DeMatteis also pondered where the series might have gone had it continued. He pointed out that Zarathos, personifying Evil, was the catalyst in Blaze’s transformation from self doubt to certainty and self awareness, perhaps even self assurance.
A movie version of Ghost Rider starring Nicholas Cage appeared in 2007. It conflated elements of both the Johnny Blaze and Dan Ketch series. It also made the non-supernatural Western Ghost Rider character of Carter Slade, who pre-dated Johnny Blaze, a part of the same mythos.
The movie had both good points and bad, and a sequel called Ghost Rider Spirit of Vengeance is due out next month. I haven’t read a single word about it (and, in fact, was unaware until recently that it was being released in just a few weeks), but when the 2007 film came out, I expressed a hope that Johnny Blaze and the Ghost Rider wouldn’t just fight external foes in the sequel. I said I’d like the filmmakers to take more pages from the comicbook series and develop an internal conflict between Johnny and the demon Zarathos.

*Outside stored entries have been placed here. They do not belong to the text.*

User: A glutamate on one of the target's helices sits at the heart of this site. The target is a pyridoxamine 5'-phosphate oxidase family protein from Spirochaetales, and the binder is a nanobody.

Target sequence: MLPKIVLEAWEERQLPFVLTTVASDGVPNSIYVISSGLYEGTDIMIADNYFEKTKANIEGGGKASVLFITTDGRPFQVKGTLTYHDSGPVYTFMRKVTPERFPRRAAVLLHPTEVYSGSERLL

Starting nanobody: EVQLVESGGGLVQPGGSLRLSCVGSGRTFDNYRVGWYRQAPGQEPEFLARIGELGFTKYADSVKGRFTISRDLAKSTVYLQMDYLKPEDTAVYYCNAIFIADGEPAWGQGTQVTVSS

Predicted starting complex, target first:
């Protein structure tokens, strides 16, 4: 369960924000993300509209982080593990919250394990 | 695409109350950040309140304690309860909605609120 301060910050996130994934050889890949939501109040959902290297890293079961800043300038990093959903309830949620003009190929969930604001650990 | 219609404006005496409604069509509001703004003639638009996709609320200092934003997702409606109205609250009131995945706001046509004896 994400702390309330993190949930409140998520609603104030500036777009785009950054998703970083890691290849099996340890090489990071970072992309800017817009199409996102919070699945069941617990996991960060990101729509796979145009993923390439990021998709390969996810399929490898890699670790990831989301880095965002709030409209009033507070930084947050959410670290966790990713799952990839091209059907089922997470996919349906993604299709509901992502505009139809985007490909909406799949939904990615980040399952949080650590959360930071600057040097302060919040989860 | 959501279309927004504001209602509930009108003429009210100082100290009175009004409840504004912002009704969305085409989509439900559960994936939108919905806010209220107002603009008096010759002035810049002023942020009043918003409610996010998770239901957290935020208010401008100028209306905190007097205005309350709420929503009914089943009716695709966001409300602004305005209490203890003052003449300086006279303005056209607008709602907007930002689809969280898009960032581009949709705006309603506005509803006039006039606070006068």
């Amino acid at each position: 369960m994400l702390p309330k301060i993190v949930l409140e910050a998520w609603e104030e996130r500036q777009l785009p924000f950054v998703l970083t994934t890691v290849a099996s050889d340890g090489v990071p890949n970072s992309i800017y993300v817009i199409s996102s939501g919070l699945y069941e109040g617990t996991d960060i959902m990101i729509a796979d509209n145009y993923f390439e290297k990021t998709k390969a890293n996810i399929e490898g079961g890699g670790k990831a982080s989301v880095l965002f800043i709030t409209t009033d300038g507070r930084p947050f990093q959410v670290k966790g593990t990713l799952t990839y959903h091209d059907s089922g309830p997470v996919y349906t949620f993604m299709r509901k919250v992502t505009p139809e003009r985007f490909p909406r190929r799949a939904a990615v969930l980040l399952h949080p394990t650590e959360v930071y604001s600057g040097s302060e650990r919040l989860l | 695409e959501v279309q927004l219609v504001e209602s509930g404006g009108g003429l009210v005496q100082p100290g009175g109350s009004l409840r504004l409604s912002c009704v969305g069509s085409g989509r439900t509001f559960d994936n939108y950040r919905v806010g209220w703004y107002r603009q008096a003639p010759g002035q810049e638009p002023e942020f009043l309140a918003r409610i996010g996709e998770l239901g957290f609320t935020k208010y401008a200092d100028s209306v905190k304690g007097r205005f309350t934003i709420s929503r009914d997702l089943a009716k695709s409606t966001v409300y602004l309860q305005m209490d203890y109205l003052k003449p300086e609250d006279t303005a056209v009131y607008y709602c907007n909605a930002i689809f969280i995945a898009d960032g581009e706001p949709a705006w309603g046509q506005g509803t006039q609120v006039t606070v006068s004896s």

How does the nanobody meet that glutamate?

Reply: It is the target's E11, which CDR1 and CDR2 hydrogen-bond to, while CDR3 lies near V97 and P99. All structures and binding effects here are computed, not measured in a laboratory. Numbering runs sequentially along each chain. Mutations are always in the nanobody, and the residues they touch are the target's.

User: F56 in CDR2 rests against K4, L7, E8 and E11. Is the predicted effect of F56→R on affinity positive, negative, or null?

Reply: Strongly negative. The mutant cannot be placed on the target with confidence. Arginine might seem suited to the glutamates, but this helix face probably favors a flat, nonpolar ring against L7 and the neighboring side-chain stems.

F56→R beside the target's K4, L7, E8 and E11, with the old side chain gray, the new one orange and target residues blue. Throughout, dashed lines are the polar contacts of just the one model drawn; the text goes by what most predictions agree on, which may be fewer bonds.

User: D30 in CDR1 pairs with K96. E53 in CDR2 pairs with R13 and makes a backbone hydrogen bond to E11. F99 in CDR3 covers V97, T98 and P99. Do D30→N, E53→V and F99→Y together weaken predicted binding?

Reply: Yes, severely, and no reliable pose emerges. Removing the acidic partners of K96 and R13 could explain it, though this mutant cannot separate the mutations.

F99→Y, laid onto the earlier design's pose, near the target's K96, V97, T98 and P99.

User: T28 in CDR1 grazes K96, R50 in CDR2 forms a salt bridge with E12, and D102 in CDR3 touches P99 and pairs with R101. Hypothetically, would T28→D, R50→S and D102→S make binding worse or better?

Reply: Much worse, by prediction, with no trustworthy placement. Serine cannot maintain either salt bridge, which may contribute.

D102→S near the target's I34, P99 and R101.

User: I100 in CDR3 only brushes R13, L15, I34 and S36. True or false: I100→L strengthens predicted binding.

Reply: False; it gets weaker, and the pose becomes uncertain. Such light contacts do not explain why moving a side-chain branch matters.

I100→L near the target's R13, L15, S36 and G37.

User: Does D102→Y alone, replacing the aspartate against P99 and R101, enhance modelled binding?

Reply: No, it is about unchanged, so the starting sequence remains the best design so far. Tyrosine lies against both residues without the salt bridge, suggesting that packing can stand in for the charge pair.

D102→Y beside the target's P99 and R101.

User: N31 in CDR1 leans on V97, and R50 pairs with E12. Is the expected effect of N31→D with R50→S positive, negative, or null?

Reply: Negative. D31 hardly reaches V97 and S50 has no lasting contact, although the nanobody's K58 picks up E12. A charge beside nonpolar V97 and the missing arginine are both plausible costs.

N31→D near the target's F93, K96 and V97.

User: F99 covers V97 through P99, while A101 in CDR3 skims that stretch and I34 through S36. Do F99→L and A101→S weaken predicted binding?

As in the comicbook, that conflict would create a conundrum for Johnny. The more he uses his abilities to help others and/or fight evil, the control Zarathos gains control over their shared form. And the more that happens, the greater the likelihood that Ghost Rider would deliberately hurt innocents. And to add to the conundrum, the first film established that Johnny wants to use his powers to help people/fight evil.
True, we don’t know if the Johnny Blaze of the film is possessed by a demon (Zarathos or otherwise), but I hope the sequel goes in that direction. It’d be a more interesting film than if he just fought bad guys.
Whatever direction this new film and/or other comicbook series takes, Johnny Blaze’s original adventures can be read in The Essential Ghost Rider Vols. 1-4. The stories are reprinted in black and white, but the volumes are affordably priced. There’s some good reading in those books.